I spoke in my ignorance, and I learnt the use of geraniums later on.

His Reverence's Young Man never smiled when I spoke of sending things back to his mother; perhaps he did inside him, for she had a lovely garden and half a dozen gardeners, but still was chief there. I was overcome when I paid her a visit and remembered my offer; but again I spoke in my ignorance and thought it showed the right gardener's spirit, and perhaps it did.

His Reverence's Young Man grew to take the greatest interest in gardening. He was one of my first converts; but I learnt about hellebore from someone else.


And now the Master must be introduced. I cannot tell what particular month he came into my garden, but I remember when I first went into his.
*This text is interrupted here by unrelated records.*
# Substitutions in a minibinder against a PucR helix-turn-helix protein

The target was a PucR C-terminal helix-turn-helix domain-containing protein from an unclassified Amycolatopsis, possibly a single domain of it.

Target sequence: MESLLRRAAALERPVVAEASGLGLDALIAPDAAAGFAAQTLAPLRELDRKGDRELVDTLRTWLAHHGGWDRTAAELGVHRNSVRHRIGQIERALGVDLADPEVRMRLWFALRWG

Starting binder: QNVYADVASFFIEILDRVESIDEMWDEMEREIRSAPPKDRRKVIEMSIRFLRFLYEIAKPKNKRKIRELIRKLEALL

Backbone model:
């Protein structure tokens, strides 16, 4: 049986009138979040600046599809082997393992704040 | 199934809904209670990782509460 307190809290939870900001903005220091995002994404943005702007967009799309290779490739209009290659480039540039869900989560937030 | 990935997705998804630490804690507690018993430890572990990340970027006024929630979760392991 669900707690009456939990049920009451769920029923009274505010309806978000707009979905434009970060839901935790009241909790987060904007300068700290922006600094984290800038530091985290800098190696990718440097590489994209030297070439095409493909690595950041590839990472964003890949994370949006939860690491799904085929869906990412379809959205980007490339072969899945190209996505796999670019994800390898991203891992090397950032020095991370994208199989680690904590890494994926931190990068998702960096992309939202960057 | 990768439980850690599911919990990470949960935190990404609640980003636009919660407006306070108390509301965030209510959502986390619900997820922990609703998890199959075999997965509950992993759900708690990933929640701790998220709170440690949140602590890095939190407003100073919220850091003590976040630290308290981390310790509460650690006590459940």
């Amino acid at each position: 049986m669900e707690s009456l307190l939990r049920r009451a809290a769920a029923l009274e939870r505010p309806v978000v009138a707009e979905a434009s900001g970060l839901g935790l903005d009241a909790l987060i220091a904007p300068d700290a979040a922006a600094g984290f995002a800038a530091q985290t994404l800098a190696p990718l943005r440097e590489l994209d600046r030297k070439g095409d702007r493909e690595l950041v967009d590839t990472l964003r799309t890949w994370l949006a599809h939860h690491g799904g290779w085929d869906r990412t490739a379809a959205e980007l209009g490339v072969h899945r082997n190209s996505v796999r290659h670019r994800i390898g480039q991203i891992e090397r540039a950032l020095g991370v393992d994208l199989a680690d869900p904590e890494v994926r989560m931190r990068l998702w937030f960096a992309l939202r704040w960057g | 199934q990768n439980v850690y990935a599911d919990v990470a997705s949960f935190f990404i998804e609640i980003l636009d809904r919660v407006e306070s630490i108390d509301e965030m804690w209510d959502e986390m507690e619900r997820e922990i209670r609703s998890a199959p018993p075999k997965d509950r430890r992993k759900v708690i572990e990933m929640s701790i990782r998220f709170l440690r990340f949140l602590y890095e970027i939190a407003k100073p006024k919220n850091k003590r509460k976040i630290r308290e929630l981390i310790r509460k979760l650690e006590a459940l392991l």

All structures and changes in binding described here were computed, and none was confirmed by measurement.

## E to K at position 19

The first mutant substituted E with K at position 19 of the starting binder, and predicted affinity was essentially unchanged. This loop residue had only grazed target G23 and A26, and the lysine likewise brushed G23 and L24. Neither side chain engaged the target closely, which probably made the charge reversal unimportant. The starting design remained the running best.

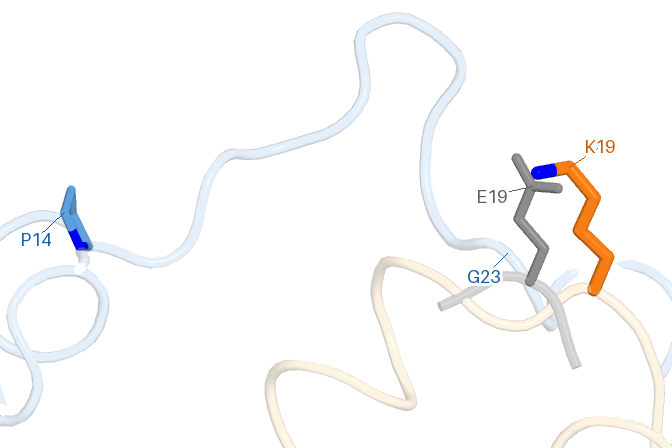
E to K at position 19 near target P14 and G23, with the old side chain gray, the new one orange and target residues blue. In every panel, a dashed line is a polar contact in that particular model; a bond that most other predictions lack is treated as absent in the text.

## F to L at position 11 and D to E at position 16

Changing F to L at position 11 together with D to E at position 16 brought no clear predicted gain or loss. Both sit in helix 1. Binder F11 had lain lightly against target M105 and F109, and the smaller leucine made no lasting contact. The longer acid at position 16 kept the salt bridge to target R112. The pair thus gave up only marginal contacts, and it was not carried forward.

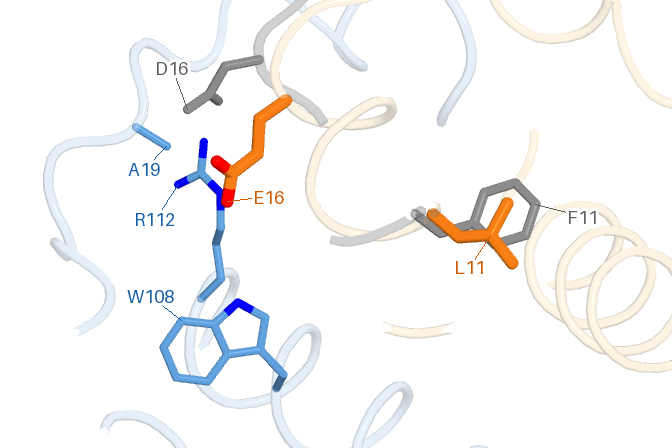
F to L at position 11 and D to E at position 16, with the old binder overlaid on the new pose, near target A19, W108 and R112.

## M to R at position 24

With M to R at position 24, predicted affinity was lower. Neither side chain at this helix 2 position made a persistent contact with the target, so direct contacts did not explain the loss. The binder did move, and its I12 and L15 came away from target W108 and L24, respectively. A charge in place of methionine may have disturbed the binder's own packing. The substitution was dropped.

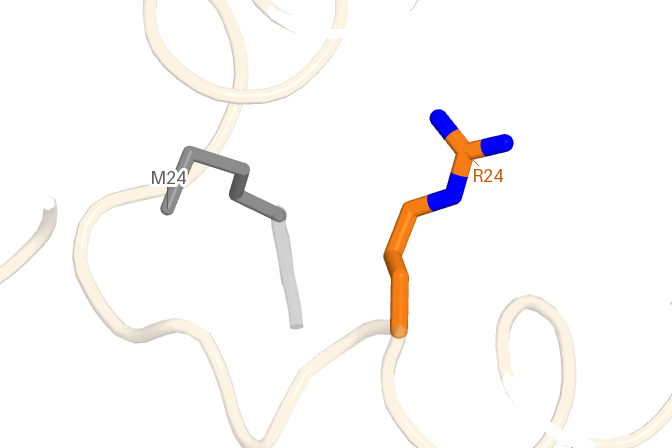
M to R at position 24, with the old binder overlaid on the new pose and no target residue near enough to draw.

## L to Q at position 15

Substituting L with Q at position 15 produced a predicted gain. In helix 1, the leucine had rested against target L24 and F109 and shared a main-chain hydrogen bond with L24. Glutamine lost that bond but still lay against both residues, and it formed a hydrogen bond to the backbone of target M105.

He had a genius for flowers. I do not know if he looked at children and animals with that light of fatherly love in his eyes, but I think it must have been there for all things that needed his care and protection. Flowers, however, were his "dream children."

His was no ideal garden, and he had never written about it. It was scarcely larger or more blessed by fate than mine, but was as perfect as could be. He knew each flower intimately; he had planted each shrub, and I never met a weed or a stone on his borders. He had but little glass, and no groves and copses and woods, or heather, or pine, or any unfair advantages in that way; but when I looked at his herbaceous border in the autumn I could not help thinking of harvest decorations. Such a wealth of colour was piled up, it hardly seemed possible it could all be growing on the spot. From early spring to late autumn a succession of brilliant blooms reigned one after another in that border; to look upon it was indeed "seeing of the labour of one's hands and being satisfied."

And he had said, "There is no reason why you should not have it too."